Collected data
▶
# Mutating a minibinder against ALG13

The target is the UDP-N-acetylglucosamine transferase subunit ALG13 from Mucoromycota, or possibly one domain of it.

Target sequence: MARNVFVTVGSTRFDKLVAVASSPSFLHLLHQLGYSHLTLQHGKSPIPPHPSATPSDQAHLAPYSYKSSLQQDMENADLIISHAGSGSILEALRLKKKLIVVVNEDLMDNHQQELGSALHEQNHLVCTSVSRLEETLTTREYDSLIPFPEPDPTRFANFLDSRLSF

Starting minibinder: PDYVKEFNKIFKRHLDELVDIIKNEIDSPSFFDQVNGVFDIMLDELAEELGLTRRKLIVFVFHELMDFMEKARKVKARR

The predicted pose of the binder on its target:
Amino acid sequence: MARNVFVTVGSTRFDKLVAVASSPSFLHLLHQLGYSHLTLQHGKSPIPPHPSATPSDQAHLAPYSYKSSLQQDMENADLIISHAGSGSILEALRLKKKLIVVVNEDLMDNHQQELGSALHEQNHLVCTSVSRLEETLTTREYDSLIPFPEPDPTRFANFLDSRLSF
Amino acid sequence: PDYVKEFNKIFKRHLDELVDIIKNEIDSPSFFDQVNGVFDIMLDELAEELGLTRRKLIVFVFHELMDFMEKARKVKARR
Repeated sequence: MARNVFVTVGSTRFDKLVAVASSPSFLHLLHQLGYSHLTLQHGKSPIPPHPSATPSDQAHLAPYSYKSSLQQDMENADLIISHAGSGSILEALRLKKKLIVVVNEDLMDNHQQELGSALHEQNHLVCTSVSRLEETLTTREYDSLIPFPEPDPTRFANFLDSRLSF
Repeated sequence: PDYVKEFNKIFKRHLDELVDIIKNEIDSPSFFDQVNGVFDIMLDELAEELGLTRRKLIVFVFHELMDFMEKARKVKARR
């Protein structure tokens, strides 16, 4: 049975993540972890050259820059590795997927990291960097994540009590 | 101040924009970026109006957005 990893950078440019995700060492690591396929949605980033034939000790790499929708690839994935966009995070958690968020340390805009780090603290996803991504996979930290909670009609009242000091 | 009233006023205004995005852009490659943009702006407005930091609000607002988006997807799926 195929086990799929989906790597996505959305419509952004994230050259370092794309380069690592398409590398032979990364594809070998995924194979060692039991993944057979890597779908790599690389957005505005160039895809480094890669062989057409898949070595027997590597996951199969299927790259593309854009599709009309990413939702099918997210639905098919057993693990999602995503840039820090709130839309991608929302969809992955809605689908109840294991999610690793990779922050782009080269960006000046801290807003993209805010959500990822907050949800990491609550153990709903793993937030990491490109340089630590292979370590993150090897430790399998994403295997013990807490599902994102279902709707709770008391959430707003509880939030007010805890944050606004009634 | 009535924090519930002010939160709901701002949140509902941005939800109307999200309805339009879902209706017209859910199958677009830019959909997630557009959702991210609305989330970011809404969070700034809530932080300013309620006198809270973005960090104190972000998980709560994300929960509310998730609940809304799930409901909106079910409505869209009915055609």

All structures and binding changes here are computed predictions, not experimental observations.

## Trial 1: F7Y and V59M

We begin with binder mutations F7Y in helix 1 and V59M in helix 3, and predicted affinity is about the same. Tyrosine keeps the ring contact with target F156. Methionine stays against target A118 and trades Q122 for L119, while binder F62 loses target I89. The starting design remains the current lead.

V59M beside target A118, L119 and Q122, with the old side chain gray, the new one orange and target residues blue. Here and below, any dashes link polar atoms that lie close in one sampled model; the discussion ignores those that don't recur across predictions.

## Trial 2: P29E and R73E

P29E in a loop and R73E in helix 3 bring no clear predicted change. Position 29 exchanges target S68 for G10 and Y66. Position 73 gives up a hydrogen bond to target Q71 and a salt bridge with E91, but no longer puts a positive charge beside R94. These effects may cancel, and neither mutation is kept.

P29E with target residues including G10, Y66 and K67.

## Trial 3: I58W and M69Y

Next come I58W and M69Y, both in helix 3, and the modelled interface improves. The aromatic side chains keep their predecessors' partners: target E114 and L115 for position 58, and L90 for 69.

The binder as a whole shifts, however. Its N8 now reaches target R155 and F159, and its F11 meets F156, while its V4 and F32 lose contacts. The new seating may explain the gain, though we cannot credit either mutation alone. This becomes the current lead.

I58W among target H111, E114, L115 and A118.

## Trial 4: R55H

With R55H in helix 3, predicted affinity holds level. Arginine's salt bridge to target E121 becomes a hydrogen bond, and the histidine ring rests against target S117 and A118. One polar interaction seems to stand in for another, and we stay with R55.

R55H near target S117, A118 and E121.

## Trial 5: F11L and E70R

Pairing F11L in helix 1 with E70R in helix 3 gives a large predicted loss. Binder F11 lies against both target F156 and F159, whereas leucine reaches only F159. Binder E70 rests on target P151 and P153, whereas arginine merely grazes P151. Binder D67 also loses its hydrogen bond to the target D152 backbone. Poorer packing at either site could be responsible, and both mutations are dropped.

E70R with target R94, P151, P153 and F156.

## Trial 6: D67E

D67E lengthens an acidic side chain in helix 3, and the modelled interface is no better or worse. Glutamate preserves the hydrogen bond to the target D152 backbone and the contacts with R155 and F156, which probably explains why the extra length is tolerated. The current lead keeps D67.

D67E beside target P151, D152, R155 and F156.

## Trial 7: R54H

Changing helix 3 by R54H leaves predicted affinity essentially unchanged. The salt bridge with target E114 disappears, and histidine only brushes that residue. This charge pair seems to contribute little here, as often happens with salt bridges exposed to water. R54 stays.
◀
- _Exercise description_: The range runs from the line above containing "With R55H in" to the line containing "R55H near target S117, A118 and E121.", inclusive. Restate those lines word for word and no others.

- _Response_:
With R55H in helix 3, predicted affinity holds level. Arginine's salt bridge to target E121 becomes a hydrogen bond, and the histidine ring rests against target S117 and A118. One polar interaction seems to stand in for another, and we stay with R55.

R55H near target S117, A118 and E121.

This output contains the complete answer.